Die vier Gewerkschaftsleute in Brønderslev konnten Ole Tuesen nicht überzeugen, ein Abkommen zu vereinbaren. Sie gingen also ins Gewerkschaftsbüro zurück, um ihren nächsten Schachzug zu planen. Auf dem Weg zurück zum Auto, kam es John plötzlich in den Sinn, was er über Ole Thuesen früher gehört hatte. Ole war ja fast ein Prominenter in der Geschichte der billigen, osteuropäischen Arbeitskraft in Dänemark. Er war Besitzer des ersten polnischen Unternehmens, das mit der dänischen Gewerkschaftsbewegung ein Abkommen unterzeichnete, und als logische Konsequenz war er leider auch Besitzer des ersten polnischen Unternehmens, das sich bei einem Arbeitsrechtsurteil aus dem Staub machte. Eine Praxis, die später so gewöhnlich wie Weißbrot wurde, aber Ole war daher der „First Mover“ damals in den ersten Monaten nach der EU-Osterweiterung.
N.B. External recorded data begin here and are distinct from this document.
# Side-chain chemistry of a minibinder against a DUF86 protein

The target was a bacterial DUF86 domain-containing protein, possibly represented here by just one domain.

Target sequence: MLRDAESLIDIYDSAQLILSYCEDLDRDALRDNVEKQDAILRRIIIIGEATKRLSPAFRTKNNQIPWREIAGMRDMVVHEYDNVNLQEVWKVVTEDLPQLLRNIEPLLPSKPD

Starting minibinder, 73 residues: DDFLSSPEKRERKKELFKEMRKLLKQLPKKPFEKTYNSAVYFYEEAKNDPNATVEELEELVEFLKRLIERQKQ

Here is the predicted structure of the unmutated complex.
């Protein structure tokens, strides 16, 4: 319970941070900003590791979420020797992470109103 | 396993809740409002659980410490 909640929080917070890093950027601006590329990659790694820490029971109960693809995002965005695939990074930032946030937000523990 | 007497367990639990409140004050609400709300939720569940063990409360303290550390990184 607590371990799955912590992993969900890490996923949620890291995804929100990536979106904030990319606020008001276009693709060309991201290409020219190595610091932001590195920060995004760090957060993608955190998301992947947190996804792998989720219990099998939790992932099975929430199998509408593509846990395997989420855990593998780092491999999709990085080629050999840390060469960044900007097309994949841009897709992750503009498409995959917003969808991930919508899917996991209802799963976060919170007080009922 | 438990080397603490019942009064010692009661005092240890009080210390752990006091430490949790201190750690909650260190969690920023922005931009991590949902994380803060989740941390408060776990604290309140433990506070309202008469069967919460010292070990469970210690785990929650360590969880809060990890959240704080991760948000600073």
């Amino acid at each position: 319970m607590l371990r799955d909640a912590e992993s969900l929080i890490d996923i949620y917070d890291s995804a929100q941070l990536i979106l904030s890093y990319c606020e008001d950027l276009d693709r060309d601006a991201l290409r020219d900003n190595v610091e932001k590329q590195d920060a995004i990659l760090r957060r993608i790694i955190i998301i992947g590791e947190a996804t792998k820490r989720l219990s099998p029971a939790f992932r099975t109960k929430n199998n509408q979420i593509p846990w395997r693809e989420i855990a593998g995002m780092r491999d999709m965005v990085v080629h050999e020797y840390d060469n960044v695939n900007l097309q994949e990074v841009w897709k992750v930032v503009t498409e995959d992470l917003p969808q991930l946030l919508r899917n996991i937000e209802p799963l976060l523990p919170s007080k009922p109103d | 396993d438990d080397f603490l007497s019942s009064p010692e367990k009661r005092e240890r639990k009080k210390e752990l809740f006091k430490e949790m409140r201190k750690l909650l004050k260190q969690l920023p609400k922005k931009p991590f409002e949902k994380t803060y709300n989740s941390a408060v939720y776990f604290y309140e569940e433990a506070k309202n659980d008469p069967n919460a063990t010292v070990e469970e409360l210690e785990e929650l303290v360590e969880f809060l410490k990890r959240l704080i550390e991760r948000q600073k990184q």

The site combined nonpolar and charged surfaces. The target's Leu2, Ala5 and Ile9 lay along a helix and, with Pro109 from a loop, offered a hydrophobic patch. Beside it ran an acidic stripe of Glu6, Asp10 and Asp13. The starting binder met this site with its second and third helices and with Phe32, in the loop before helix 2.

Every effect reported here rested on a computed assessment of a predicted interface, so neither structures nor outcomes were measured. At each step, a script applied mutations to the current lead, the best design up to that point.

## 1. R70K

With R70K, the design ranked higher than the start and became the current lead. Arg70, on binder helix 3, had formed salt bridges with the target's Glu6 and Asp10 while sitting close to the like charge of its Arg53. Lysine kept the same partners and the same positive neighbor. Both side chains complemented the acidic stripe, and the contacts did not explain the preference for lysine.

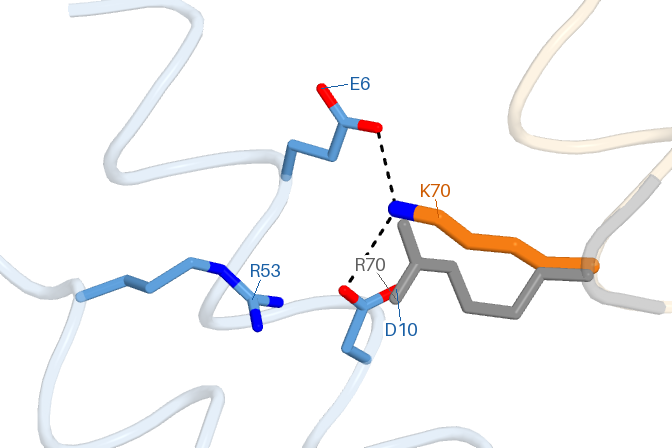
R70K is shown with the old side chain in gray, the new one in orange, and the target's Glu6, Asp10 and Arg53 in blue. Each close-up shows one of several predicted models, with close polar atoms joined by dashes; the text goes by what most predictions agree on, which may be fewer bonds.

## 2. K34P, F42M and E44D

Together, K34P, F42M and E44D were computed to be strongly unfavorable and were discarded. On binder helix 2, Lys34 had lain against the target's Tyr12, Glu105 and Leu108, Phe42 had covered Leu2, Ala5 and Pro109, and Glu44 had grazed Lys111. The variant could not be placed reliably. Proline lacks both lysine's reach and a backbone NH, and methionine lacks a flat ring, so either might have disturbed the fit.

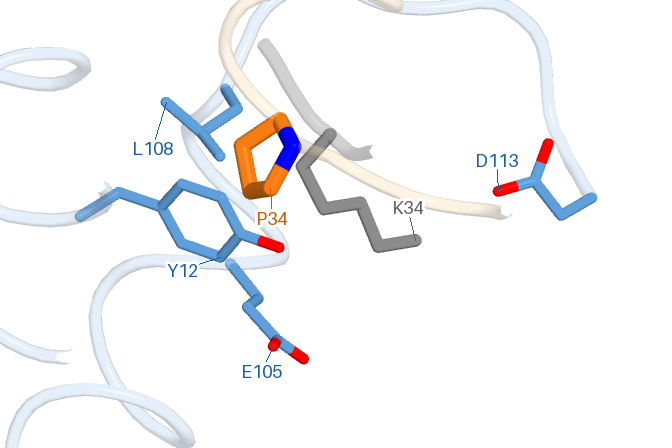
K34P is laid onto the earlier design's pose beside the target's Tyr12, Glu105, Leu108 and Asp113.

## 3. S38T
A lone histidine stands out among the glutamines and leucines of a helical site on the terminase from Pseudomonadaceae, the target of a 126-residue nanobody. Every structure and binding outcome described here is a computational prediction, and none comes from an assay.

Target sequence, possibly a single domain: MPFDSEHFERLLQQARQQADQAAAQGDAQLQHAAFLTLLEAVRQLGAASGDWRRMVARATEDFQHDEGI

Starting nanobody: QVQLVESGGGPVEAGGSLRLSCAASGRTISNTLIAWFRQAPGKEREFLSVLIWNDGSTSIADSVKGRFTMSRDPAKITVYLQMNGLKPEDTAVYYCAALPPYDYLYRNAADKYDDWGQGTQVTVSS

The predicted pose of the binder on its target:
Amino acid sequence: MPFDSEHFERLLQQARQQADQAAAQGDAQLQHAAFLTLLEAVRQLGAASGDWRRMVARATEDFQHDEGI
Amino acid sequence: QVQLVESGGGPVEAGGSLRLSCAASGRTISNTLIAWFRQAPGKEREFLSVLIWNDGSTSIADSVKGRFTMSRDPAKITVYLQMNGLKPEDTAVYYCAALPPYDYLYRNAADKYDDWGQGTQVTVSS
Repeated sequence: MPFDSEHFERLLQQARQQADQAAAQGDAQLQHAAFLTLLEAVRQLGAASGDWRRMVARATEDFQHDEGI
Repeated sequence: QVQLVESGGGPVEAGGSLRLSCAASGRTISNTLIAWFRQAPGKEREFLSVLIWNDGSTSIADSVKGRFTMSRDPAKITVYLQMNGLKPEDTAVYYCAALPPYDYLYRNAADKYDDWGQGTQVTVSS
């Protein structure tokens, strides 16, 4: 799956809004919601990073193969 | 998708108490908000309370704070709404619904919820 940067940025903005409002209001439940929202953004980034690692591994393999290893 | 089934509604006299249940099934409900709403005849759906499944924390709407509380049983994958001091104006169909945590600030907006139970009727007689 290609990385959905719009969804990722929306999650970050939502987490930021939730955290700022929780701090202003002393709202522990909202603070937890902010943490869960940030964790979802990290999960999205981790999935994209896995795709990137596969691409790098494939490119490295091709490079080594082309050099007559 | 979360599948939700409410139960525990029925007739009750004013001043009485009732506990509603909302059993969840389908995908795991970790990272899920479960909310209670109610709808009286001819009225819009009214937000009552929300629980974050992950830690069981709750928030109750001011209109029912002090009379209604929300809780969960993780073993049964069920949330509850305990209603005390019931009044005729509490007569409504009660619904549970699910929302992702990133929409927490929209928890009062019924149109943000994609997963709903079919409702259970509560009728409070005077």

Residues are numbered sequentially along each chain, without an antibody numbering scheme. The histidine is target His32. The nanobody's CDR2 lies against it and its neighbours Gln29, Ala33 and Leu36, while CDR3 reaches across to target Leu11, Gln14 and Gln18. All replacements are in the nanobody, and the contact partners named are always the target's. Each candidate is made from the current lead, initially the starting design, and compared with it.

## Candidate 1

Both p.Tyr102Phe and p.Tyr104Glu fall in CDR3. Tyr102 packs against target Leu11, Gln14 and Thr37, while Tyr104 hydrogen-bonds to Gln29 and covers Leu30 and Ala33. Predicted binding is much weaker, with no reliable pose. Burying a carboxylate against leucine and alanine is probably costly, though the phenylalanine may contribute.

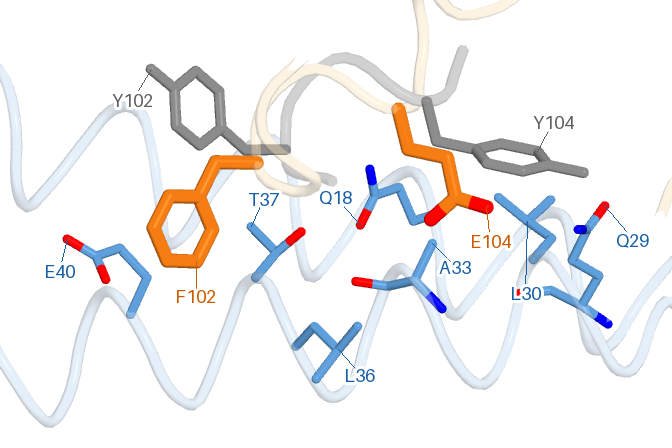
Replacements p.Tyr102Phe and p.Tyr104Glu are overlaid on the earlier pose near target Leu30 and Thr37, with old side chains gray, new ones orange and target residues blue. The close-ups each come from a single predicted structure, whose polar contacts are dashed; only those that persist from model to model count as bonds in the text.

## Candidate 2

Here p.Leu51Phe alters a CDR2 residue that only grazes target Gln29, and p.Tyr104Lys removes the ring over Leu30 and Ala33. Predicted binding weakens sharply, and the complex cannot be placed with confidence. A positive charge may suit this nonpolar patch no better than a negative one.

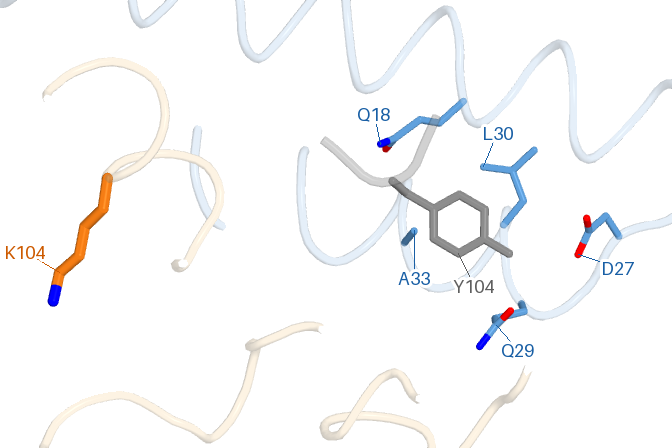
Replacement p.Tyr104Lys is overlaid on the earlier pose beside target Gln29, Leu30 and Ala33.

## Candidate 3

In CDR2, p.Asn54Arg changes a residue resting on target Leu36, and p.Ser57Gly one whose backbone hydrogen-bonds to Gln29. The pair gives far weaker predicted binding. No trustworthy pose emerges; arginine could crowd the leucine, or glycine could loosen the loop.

Wie bei vielen anderen Männern der Weltgeschichte, war es auch in Oles Fall eine Frau, die hinter seinem Weg zum Ruhm stand. Als die EU dabei war, 2004 die Osterweiterung durchzuführen, wohnte Ole im kleinen polnischen Dorf Zelechowo mit seiner polnischen Frau. Eines Tages schlug sie vor, dass Ole in den dänischen Zeitungen inserieren und den Dänen billige Arbeitskraft anbieten sollte, sobald die Osterweiterung am 1. Mai 2004 in Kraft treten würde. Ole lehnte den Vorschlag ab, weil er der Meinung war, dass er mehr als genug arbeitete. Er leitete eine Schweinefarm und nebenbei eine kleine Baufirma, die Schweineställe renovierte. Oles Frau wusste jedoch, wie sie zu ihrem Willen kam. Sie weigerte sich einfach, für ihn zu kochen, bis er schließlich die Anzeige schaltete. Nach wenigen Tagen ergab er sich und setzte ein kleines Inserat in Jyllandsposten.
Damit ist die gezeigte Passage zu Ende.